WHAT IS EXPECTED: What is wanted is an exact copy of the lines from the top of the listing through the line containing "Target, flagellar protein".
Start of SOURCE MATERIAL
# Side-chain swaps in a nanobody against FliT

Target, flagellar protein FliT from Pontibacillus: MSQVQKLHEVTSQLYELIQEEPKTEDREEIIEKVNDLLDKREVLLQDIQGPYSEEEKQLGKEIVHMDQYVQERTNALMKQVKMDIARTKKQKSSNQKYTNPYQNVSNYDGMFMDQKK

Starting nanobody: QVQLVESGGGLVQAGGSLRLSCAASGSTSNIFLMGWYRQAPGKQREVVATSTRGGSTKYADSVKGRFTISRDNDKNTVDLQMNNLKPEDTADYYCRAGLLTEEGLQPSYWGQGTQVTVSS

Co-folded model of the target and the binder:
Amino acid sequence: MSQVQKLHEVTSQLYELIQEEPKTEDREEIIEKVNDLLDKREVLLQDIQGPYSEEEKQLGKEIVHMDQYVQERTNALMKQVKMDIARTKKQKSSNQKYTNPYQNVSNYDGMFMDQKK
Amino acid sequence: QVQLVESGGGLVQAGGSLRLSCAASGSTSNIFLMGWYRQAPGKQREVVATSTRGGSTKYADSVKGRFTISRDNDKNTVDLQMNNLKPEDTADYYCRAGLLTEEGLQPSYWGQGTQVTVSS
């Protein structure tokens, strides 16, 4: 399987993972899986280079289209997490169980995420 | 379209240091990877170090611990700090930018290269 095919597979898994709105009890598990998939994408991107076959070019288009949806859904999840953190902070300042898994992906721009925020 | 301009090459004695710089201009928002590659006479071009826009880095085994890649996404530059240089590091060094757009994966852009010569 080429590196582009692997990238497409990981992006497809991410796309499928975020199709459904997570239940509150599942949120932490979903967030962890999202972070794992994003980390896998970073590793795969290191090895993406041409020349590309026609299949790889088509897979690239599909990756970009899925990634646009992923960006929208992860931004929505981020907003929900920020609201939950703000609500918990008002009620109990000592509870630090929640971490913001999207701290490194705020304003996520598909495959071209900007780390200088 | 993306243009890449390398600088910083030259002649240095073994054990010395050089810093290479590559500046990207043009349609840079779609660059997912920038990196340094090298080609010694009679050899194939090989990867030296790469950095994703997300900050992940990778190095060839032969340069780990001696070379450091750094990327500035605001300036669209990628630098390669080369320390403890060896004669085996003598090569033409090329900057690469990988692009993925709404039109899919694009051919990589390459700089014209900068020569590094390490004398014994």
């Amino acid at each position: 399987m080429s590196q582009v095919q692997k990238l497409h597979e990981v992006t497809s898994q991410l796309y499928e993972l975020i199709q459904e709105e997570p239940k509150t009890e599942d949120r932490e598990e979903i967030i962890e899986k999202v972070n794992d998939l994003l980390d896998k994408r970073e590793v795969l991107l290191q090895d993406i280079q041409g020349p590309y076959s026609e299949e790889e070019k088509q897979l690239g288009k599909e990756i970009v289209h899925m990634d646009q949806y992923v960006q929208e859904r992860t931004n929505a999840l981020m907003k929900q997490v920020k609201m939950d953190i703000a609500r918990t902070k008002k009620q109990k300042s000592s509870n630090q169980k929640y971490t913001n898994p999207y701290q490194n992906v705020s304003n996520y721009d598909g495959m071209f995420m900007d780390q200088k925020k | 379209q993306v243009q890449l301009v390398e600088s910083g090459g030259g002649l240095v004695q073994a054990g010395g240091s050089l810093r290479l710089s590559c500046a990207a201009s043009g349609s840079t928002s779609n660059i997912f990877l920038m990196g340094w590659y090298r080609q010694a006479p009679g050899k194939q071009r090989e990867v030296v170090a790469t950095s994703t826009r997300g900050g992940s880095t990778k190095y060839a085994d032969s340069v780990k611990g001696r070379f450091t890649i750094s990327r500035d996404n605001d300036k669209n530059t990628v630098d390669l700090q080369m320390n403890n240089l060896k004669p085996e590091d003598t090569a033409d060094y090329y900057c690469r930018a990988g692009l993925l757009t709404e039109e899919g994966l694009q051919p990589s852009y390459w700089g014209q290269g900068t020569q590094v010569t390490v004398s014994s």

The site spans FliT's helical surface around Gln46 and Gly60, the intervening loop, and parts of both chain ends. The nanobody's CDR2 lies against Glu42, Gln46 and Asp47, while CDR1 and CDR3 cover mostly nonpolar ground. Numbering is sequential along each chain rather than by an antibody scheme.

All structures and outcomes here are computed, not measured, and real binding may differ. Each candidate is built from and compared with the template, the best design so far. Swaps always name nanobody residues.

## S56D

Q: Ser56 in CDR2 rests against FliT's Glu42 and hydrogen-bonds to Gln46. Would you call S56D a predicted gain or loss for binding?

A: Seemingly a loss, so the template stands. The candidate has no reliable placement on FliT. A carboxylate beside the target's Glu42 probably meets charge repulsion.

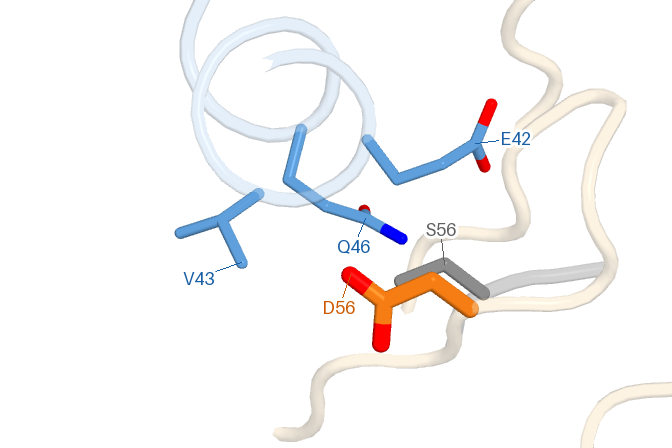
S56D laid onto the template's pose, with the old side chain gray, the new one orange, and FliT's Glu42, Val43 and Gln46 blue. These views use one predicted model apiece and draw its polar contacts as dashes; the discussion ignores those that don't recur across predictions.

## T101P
End of SOURCE MATERIAL
RESPONSE TO THIS EXERCISE:
# Side-chain swaps in a nanobody against FliT

Target, flagellar protein FliT from Pontibacillus: MSQVQKLHEVTSQLYELIQEEPKTEDREEIIEKVNDLLDKREVLLQDIQGPYSEEEKQLGKEIVHMDQYVQERTNALMKQVKMDIARTKKQKSSNQKYTNPYQNVSNYDGMFMDQKK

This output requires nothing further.